Friday, May 21, 2010

Everything I Know I Learned from Dolley Madison

This week (May 20) is the 242nd birthday of First Lady Dolley Madison.

If it weren't for the War of 1812, I wouldn't give Dolley another thought. Sure she was a highly popular first lady in her time. But, at least to my mind, for all the wrong reasons. She was pretty, she was lively, and she gave great parties. Ugh! I'm used to writing about strong women, women of wit and intellect. Give me an Abigail Adams or a Hillary Clinton any day. Those are the women I want to write about. Not someone who comes across as the Paris Hilton of her day.

And then...she went and proved me wrong. Dolley was the first lady during the War of 1812. In August of that year, British soldiers invaded Washington DC and laid siege to the city.

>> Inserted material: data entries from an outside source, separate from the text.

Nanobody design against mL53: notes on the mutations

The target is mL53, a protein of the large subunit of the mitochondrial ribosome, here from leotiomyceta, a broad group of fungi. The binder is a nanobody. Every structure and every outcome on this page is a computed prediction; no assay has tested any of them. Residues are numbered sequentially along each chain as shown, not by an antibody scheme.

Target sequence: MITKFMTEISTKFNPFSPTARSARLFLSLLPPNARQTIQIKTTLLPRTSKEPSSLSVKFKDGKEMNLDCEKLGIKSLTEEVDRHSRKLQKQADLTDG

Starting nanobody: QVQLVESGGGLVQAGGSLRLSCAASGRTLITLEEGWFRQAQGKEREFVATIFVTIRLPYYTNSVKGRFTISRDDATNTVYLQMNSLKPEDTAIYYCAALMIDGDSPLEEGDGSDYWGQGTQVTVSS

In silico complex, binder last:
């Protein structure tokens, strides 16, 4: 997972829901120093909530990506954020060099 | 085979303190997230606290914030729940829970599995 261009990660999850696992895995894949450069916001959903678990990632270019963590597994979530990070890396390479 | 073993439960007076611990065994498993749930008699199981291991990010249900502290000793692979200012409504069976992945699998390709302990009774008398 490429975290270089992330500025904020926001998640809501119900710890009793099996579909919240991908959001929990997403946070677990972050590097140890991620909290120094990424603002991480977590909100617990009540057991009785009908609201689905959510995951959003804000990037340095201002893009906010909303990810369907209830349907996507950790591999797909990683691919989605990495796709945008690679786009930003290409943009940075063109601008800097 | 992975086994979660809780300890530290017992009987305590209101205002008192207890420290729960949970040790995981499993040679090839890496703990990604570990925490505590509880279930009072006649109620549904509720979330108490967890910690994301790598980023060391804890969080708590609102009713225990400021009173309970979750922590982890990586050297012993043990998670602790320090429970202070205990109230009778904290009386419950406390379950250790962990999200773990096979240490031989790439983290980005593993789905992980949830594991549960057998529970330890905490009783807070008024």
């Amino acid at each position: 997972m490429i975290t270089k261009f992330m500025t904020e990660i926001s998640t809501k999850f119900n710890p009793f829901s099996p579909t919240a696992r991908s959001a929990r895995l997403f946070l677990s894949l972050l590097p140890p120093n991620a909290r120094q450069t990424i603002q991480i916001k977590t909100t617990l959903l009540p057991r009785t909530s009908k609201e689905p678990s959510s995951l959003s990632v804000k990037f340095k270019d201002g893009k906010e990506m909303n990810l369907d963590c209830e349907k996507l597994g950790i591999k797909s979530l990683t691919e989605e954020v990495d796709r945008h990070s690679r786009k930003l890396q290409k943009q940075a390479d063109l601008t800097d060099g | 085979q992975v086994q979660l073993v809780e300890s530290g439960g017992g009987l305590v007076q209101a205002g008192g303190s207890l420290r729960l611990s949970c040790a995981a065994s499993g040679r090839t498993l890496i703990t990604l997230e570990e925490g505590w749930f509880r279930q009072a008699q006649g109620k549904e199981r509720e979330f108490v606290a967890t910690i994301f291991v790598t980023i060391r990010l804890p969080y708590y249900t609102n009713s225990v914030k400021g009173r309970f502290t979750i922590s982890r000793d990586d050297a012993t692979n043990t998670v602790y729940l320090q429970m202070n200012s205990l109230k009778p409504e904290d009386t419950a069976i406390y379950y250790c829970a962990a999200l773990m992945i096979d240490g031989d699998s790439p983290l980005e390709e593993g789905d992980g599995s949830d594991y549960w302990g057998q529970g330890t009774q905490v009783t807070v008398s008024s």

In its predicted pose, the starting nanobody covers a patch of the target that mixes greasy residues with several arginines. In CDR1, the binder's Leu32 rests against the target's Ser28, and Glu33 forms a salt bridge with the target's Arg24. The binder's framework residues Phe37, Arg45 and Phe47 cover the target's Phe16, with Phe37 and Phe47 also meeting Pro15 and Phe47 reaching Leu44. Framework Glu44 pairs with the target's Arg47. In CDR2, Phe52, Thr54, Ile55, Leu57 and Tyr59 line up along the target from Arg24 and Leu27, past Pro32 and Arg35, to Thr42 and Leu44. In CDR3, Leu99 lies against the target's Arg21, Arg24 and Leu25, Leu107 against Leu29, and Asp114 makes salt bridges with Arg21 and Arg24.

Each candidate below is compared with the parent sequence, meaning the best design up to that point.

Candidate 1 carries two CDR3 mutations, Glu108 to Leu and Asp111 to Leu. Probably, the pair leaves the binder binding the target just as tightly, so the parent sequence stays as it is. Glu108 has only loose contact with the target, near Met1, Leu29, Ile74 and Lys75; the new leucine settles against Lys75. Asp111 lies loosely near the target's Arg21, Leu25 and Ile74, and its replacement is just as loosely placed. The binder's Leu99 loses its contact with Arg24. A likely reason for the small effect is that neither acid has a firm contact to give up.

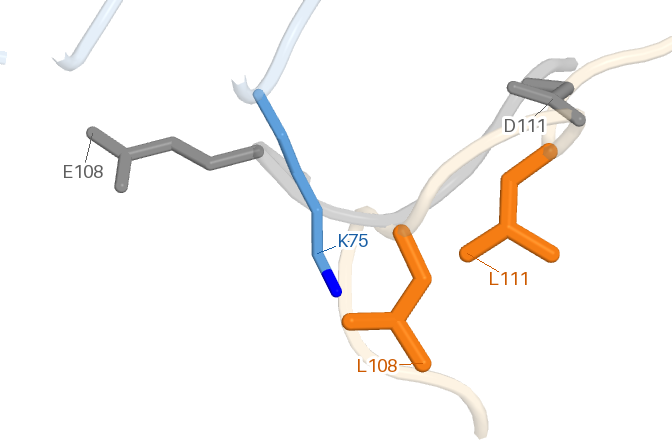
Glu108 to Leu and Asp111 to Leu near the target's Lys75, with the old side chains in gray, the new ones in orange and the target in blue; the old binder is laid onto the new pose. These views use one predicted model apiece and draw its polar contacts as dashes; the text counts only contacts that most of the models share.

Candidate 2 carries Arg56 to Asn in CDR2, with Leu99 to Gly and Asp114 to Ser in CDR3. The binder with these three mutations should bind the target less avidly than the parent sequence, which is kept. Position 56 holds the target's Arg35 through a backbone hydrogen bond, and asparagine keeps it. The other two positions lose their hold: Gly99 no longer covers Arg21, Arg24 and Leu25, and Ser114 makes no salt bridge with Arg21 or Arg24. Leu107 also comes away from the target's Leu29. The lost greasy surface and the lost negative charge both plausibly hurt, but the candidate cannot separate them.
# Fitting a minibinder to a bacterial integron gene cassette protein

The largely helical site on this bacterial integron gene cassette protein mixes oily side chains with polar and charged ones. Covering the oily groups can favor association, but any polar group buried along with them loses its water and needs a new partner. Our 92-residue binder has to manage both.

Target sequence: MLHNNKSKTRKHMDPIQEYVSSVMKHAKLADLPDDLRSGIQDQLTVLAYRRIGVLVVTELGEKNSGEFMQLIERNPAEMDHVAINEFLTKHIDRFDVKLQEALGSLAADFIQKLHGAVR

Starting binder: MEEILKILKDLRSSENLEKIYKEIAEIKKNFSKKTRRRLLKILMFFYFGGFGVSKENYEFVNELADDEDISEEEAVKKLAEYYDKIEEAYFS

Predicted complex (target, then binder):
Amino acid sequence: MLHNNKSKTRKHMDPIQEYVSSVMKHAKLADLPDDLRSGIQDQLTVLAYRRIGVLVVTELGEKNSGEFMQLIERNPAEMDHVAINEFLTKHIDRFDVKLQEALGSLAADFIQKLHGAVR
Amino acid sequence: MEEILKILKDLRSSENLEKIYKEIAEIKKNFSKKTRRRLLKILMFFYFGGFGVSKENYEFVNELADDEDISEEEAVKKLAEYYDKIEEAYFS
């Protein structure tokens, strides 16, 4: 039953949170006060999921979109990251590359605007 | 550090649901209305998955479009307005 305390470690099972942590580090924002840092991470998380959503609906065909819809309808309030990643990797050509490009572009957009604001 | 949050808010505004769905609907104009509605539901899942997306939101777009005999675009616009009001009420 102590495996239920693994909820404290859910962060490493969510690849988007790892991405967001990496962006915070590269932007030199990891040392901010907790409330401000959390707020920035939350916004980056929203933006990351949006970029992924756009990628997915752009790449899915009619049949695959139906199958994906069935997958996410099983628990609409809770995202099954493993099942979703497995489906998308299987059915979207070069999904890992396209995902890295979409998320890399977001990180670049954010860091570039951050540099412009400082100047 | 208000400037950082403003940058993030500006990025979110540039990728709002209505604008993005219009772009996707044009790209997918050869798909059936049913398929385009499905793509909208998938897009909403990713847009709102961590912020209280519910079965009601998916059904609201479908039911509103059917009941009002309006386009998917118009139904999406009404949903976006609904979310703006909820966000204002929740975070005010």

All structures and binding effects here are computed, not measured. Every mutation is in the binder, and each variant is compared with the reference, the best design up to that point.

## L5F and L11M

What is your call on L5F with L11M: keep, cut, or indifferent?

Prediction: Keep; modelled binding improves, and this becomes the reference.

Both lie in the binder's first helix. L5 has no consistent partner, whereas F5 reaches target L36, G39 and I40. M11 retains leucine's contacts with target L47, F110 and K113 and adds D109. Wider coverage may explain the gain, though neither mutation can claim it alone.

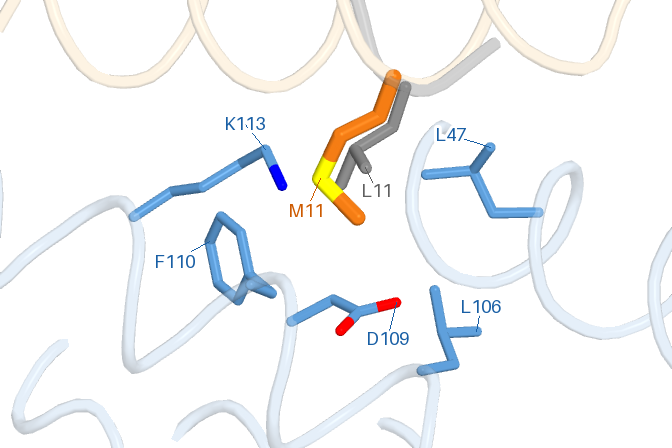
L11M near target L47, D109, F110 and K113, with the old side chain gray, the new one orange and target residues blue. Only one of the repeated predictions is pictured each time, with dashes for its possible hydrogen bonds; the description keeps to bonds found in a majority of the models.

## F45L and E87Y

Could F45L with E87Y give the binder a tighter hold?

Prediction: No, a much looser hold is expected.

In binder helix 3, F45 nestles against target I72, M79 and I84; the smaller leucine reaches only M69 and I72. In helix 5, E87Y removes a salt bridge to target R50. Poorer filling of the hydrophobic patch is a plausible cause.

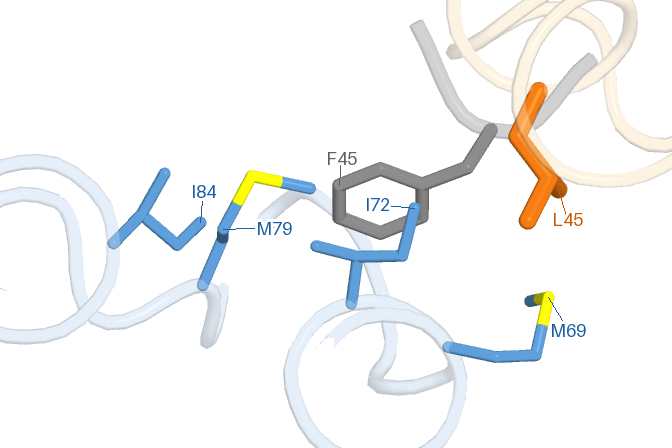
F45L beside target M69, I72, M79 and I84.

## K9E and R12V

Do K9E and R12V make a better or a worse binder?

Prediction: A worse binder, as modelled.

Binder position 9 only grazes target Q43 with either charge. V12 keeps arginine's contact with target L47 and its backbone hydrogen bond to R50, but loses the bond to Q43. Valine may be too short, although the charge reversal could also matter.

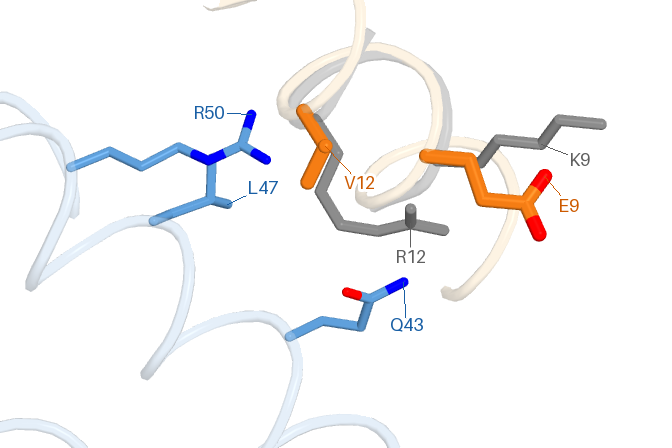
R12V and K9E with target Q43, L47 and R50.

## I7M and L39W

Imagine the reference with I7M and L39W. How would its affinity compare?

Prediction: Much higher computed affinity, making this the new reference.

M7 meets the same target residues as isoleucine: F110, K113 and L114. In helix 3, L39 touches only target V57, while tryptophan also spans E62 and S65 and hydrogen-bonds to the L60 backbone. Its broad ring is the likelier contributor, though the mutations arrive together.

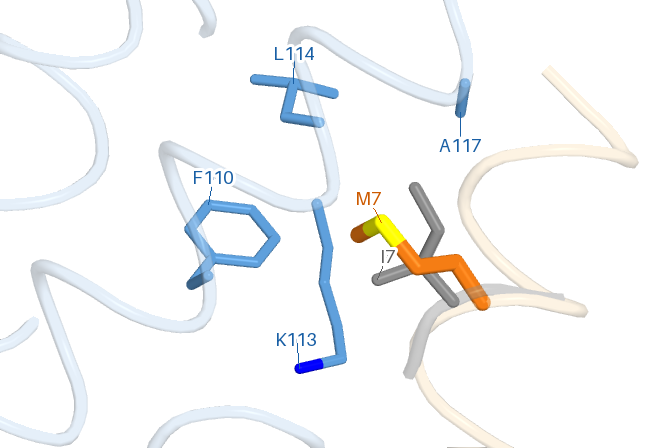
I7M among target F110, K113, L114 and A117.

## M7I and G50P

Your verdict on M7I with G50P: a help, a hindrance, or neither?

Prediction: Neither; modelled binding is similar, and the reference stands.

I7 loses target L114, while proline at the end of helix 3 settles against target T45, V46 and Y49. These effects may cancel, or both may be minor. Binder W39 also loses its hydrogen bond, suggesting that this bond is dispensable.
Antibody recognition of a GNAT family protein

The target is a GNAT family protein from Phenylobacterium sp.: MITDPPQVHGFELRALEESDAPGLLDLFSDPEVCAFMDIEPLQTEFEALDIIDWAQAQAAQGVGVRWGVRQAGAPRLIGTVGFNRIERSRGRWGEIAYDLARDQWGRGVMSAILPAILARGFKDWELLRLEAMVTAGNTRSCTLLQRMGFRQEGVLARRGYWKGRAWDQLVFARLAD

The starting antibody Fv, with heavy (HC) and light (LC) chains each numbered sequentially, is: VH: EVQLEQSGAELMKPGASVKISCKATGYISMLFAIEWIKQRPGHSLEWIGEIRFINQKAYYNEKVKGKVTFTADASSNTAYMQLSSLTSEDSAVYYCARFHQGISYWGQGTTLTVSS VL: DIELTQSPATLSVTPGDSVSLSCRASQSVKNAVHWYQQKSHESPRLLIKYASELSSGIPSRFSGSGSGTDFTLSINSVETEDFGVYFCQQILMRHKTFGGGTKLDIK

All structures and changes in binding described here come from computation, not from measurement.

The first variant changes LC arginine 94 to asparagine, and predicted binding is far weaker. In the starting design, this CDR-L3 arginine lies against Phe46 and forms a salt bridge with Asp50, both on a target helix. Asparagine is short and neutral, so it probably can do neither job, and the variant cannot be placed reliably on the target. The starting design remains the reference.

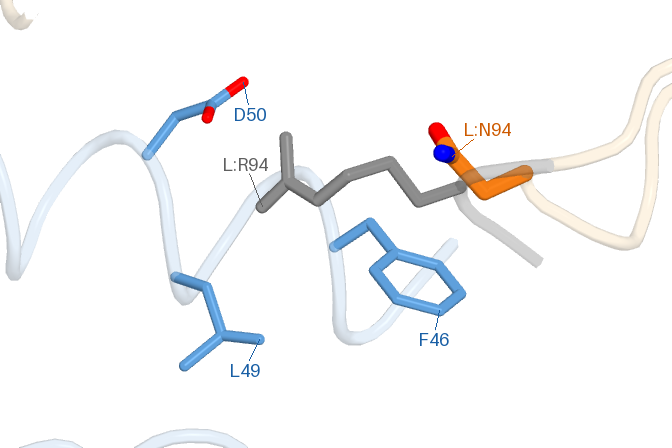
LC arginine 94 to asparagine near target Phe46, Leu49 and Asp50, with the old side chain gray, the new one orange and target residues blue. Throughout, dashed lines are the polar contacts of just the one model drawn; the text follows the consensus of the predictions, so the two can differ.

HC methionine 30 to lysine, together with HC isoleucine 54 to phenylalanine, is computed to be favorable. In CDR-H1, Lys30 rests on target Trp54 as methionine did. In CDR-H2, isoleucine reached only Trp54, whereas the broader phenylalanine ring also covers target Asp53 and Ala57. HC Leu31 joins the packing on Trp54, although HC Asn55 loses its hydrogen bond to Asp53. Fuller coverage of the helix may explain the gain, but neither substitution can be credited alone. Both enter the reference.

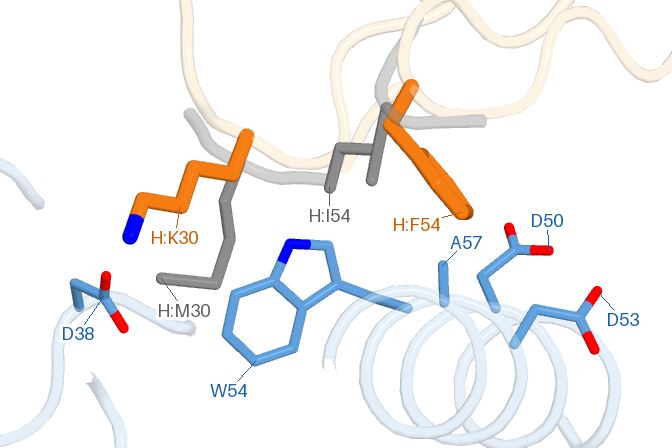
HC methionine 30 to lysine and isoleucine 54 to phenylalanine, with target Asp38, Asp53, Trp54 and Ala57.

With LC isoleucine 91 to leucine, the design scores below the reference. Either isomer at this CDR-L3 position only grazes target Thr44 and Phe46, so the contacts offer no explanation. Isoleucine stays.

President Madison left to join his generals, leaving Dolley behind. Through a "spyglass" she watched the activities of the soldiers. She listened to the booming of the cannons as they got closer. At last she was forced to abandon the White House--but not before she had made sure that important Cabinet papers were safely secured in her carriage. Then, she famously made a pest of herself. She insisted on saving--not her own precious possessions--but the Gilbert Stuart portrait of George Washington. With others urging her to hurry and getting "in a very bad humor with me" at her stubbornness, she had the portrait's frame broken and the canvas removed. Only when it was safe would she agree to leave. When she was a safe distance away, British soldiers arrived and burned the White House.

Dolley's story is well-known and in fact has come to define her. Her actions ensured that history remembers her for her bravery and patriotism, not just her stylish parties. Attagirl, Dolley, you showed me!

Some people's lives have only one story worth telling. But what a story!